• **TASK TO COMPLETE**: How many lines in the records below contain the word "fell"? Answer with the number only.

• **RECORDS PROVIDED**:

########

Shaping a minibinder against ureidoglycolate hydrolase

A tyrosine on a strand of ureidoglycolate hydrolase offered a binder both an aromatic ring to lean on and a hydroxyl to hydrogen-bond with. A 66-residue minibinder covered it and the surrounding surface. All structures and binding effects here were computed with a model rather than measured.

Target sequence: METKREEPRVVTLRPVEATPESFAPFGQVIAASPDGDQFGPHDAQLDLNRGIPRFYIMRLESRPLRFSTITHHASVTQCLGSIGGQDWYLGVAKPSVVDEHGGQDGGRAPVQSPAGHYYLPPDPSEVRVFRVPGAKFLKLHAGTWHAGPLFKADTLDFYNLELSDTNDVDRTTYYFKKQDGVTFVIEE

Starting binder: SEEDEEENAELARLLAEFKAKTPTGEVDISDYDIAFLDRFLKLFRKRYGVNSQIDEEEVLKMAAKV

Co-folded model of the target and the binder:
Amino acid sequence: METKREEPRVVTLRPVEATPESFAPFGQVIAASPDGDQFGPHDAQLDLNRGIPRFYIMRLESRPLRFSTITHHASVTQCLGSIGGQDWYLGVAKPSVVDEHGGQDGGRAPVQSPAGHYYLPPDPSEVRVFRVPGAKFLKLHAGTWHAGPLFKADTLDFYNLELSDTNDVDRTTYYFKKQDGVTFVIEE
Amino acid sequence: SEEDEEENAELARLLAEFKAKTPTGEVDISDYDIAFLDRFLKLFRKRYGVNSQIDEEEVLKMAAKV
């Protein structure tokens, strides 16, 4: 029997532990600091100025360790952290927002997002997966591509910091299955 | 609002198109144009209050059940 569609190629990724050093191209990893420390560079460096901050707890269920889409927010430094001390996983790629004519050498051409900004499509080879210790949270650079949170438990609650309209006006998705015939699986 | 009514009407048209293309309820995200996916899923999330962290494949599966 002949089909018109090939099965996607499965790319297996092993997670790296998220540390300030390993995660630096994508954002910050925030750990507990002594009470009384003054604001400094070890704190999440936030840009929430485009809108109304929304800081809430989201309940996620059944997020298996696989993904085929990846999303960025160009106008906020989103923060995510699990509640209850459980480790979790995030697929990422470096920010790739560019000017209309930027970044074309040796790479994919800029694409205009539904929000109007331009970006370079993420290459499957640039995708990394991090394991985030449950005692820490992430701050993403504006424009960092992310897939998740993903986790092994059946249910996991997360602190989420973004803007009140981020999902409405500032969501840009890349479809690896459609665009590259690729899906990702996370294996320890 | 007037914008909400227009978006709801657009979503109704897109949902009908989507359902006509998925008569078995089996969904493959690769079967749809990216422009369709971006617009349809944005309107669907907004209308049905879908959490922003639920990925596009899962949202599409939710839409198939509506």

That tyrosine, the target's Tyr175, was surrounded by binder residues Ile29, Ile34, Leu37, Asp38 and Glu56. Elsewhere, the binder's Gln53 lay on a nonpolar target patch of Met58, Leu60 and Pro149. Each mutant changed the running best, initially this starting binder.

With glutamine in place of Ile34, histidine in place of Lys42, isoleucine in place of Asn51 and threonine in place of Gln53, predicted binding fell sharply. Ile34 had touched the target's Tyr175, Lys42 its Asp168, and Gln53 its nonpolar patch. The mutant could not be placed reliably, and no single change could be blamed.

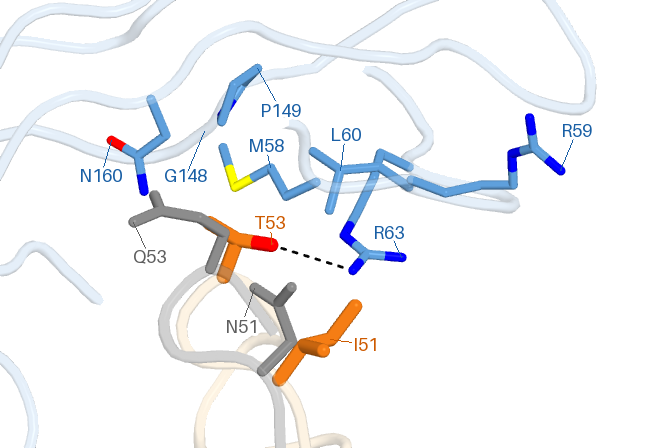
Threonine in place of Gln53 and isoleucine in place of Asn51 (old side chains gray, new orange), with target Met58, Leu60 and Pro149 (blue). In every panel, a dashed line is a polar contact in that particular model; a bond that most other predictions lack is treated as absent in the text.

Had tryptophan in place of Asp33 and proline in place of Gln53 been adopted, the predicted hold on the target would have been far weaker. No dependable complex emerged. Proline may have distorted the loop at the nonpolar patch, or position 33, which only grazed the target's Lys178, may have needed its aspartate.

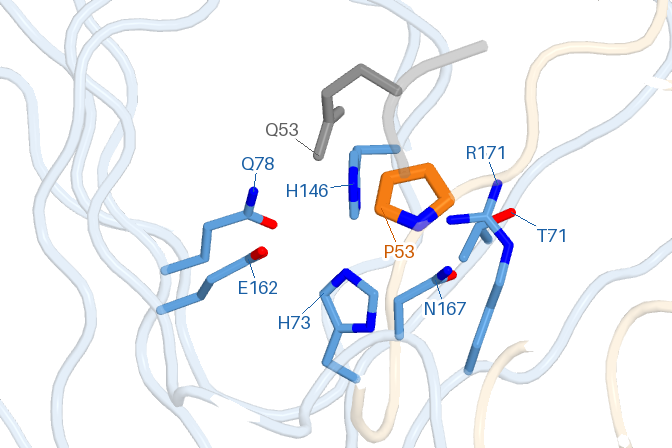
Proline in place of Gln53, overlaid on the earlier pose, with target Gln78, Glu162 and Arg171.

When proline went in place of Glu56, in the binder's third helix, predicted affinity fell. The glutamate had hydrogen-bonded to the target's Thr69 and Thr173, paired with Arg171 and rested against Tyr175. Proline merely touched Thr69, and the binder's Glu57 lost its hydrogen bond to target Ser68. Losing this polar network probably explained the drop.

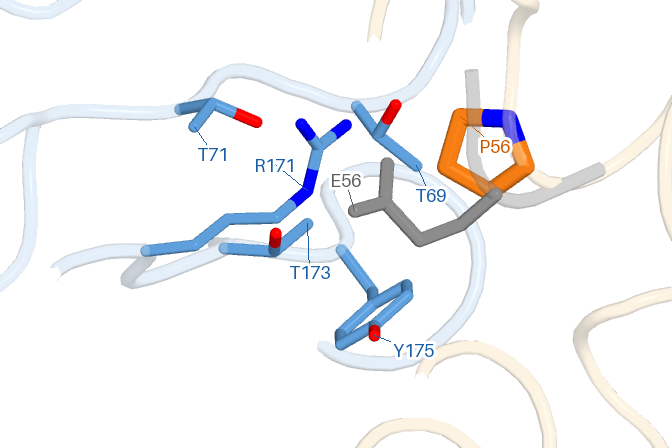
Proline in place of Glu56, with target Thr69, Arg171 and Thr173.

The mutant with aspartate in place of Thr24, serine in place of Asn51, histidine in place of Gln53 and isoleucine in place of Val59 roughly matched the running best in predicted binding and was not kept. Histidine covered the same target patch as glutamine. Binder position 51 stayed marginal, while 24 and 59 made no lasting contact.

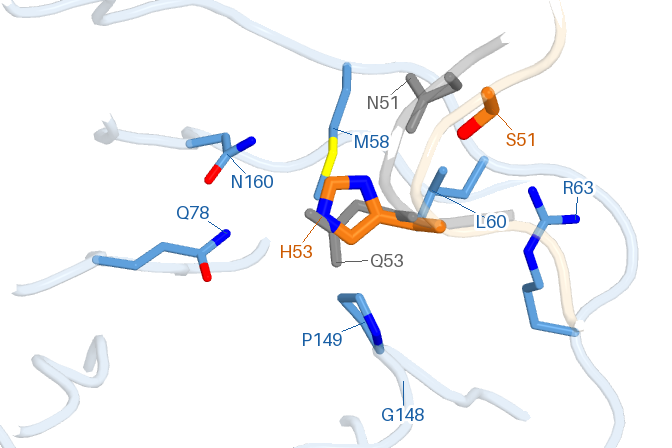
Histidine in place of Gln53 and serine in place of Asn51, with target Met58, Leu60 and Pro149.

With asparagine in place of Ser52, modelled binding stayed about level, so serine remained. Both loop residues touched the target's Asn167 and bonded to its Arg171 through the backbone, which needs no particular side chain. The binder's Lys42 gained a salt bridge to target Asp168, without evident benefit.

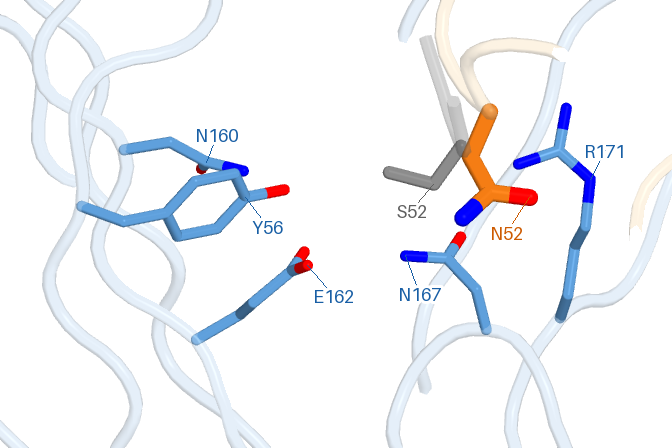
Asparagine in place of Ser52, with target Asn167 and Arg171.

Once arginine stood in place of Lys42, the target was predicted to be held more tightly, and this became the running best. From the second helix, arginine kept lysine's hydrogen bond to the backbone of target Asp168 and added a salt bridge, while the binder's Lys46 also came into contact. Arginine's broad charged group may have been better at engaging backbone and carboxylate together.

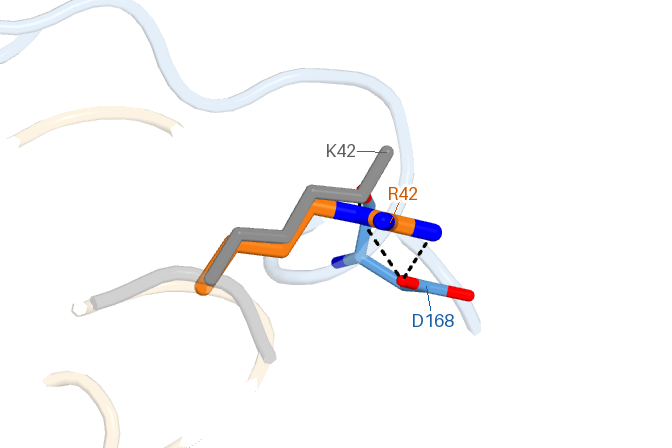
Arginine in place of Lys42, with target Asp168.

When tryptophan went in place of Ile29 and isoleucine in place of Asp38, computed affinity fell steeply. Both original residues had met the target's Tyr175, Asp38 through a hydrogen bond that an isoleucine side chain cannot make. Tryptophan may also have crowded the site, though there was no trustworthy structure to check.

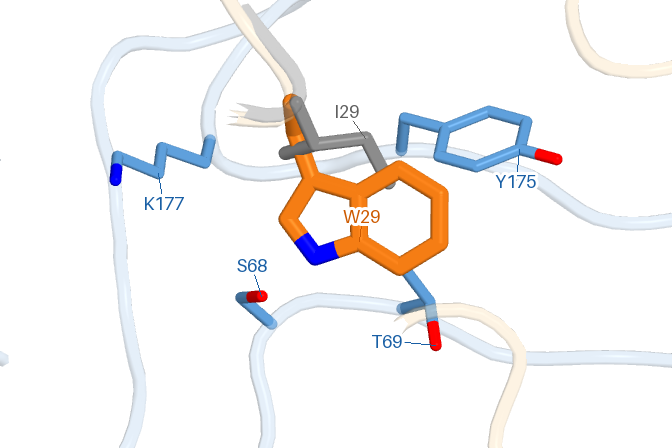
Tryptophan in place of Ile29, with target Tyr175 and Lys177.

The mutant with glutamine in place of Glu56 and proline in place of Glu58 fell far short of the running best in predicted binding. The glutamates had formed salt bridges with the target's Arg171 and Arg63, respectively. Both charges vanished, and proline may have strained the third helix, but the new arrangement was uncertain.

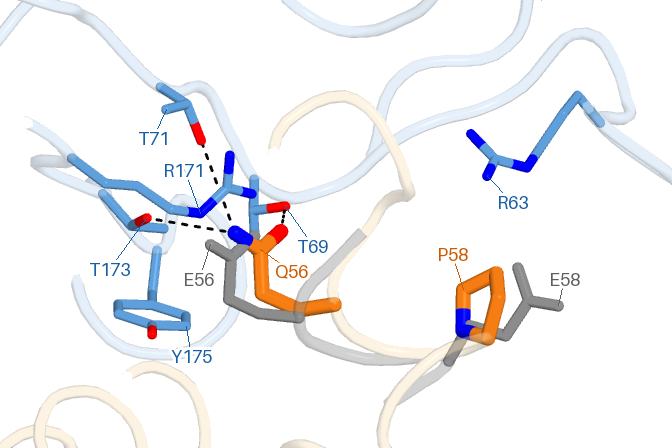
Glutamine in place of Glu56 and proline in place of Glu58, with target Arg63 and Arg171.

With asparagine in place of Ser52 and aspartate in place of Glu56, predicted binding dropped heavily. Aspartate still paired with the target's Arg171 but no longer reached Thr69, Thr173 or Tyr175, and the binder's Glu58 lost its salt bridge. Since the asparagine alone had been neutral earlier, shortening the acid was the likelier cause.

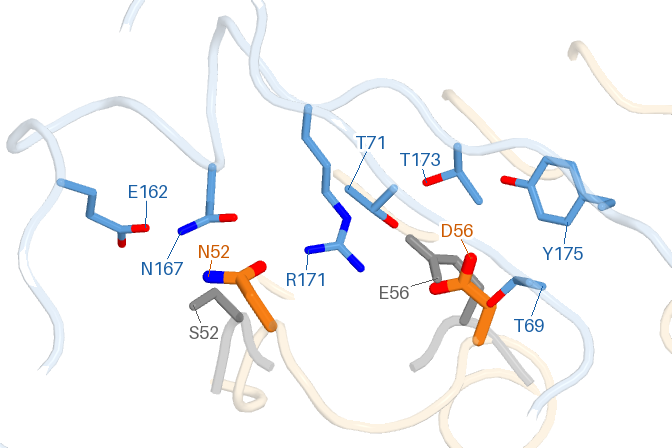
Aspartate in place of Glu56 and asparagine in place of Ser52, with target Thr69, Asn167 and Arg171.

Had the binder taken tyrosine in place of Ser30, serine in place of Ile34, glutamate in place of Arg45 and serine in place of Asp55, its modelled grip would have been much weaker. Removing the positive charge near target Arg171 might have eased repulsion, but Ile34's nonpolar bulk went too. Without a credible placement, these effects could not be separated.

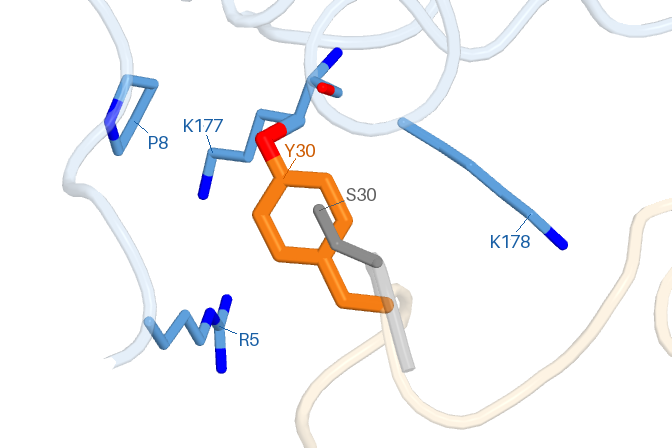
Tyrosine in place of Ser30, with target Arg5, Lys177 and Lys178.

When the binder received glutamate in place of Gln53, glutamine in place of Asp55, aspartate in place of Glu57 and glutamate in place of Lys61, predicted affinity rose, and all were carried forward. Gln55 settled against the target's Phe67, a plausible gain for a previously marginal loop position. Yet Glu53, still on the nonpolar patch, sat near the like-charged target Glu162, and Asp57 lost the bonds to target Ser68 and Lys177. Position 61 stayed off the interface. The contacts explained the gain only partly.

########

• **ANSWER BOX**: 4